5 Through Goodness Stephenson articulates her concept of “performative witnessing,” which enables her to isolate and discuss the ethics of listening—as performed on stage or participated in by an audience—to someone’s life story. When this story involves torture and trauma, the secondary listening witness is placed in a challenging position and must respond IF, that is, he or she has entered into “the contract of testimony.” Much has been written in recent scholarship about trauma, witnessing, and testimony, but few scholars have brought these concepts together so precisely and no one, to my knowledge, uses them so well to illuminate how a play can exploit a performed strategy of witnessing to profound effect.
6 I read Stephenson’s discussion of Findley’s Shadows with particular interest. The play has only received one production (at Stratford in 2002) and has been published, but it is not well known. Neither is it an appealing play—Stephenson calls it a “bear pit” narrative of competitive story-telling, lies, revelations, and accusations. It is, however, vintage Findley and important for that reason alone. Using the tools of autobiography theory, Stephenson unfolds the ethical core of this play, which comes down to major questions in all autobiography: Whose story is this really? Who has the right to tell it? And what judgment should be made of an autobiographer who lies? Fictional autobiography is central in most of Findley’s work, and so are these ethical questions. As Stephenson argues, Shadows explores what happens—on stage and off—when “what we took to be ‘truth’ is actually another nested fiction”(78).

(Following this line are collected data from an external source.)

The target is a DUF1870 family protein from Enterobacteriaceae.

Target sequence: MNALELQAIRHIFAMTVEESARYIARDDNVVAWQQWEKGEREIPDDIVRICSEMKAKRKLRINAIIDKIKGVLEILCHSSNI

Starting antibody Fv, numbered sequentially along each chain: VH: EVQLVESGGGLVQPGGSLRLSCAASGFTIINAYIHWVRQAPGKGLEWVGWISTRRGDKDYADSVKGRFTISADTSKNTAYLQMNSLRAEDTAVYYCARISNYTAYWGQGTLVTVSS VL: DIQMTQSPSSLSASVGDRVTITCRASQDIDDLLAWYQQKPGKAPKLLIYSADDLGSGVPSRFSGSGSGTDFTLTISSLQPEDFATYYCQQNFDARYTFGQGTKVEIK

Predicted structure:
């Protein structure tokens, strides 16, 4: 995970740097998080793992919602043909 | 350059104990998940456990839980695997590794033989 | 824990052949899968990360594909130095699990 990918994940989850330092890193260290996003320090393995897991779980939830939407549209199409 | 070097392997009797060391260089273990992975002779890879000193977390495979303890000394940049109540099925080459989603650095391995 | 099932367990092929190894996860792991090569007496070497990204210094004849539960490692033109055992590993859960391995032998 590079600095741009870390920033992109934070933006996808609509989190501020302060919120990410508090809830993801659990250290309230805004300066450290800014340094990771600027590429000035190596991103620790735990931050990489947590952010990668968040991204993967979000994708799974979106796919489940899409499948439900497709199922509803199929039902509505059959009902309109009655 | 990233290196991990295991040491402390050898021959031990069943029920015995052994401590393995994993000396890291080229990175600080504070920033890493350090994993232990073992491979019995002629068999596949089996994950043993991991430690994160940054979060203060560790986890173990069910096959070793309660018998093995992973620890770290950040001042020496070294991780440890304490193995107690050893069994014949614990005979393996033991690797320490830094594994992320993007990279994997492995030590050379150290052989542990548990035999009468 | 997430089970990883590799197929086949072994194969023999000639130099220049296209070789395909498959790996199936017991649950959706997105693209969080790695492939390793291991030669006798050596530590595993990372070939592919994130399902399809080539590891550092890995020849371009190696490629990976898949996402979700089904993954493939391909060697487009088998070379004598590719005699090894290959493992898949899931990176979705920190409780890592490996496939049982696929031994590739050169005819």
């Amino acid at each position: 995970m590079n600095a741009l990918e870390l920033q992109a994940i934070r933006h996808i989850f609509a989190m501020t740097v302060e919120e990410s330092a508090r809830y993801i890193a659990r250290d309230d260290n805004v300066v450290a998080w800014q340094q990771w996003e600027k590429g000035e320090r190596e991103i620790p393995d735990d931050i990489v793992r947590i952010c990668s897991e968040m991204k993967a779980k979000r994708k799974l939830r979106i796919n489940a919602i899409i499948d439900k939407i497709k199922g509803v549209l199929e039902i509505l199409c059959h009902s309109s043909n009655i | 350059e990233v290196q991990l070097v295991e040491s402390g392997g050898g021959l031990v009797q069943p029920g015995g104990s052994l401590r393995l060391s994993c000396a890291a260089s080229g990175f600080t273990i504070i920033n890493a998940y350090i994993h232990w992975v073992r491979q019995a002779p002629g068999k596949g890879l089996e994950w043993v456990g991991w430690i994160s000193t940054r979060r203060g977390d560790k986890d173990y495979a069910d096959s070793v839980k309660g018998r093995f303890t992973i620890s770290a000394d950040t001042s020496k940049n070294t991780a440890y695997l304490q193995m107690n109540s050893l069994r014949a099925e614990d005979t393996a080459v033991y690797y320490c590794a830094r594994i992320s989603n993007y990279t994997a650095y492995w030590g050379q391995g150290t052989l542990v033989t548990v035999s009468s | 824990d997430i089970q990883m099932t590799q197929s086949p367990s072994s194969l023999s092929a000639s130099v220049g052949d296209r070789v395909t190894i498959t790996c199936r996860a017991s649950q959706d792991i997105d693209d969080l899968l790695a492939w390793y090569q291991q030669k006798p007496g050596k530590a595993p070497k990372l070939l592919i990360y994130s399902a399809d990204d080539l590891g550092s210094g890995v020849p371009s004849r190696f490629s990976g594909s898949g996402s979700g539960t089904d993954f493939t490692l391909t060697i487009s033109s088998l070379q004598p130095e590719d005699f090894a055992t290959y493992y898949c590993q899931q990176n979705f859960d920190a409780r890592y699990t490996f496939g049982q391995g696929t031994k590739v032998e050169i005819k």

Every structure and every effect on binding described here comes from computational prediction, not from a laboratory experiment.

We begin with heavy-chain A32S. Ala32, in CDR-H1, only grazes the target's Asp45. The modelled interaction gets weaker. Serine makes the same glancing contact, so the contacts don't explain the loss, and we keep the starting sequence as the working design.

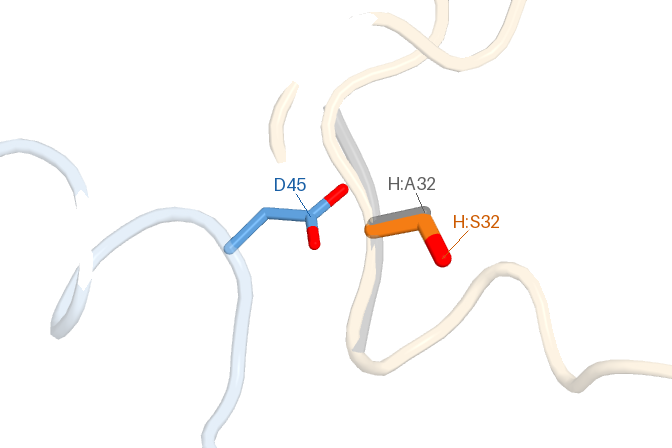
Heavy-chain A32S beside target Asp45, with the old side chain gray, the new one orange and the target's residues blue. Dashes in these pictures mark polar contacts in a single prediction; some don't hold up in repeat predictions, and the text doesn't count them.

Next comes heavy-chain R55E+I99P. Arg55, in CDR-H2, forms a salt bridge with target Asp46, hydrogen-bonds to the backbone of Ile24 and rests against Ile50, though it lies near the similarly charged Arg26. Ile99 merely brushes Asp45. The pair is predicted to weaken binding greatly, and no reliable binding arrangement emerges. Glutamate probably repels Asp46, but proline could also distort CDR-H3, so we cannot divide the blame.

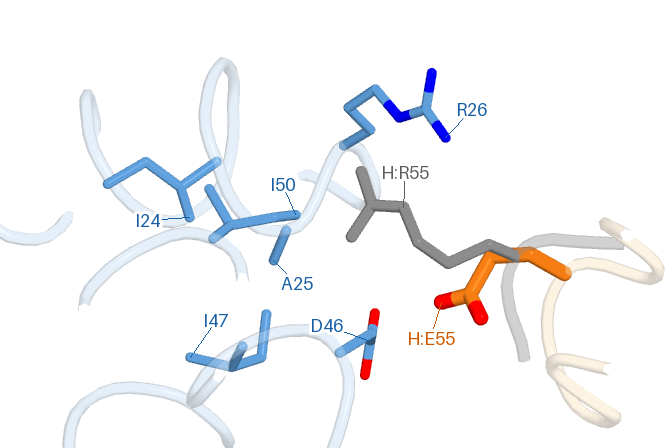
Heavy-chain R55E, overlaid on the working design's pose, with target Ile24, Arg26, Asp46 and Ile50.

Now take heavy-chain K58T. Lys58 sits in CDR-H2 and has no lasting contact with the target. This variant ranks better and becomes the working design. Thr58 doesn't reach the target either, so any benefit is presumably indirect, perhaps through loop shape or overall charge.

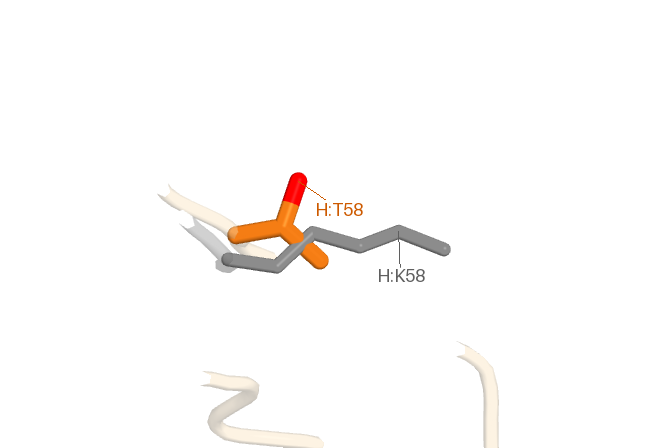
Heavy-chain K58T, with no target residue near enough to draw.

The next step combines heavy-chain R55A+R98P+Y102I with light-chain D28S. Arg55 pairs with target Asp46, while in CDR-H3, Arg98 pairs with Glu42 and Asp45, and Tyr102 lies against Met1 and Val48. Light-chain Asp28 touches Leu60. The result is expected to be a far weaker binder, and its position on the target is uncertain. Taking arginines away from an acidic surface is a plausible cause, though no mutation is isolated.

7 To conclude, Stephenson writes a “Coda” instead of a summary of her previous chapters. This is a refreshing way to wrap up a scholarly study because it allows her to engage our present as readers, theatregoers, and people living in the age of autobiography. Instead of concluding, she invites us to ponder other ways of performing autobiography and other uses for such performances, and she leaves us with some strategic questions about the possibility of transformation through autobiography and theatre as well as warnings about our expectations of this slippery and “fragile genre.” This is a splendid book that I recommend heartily.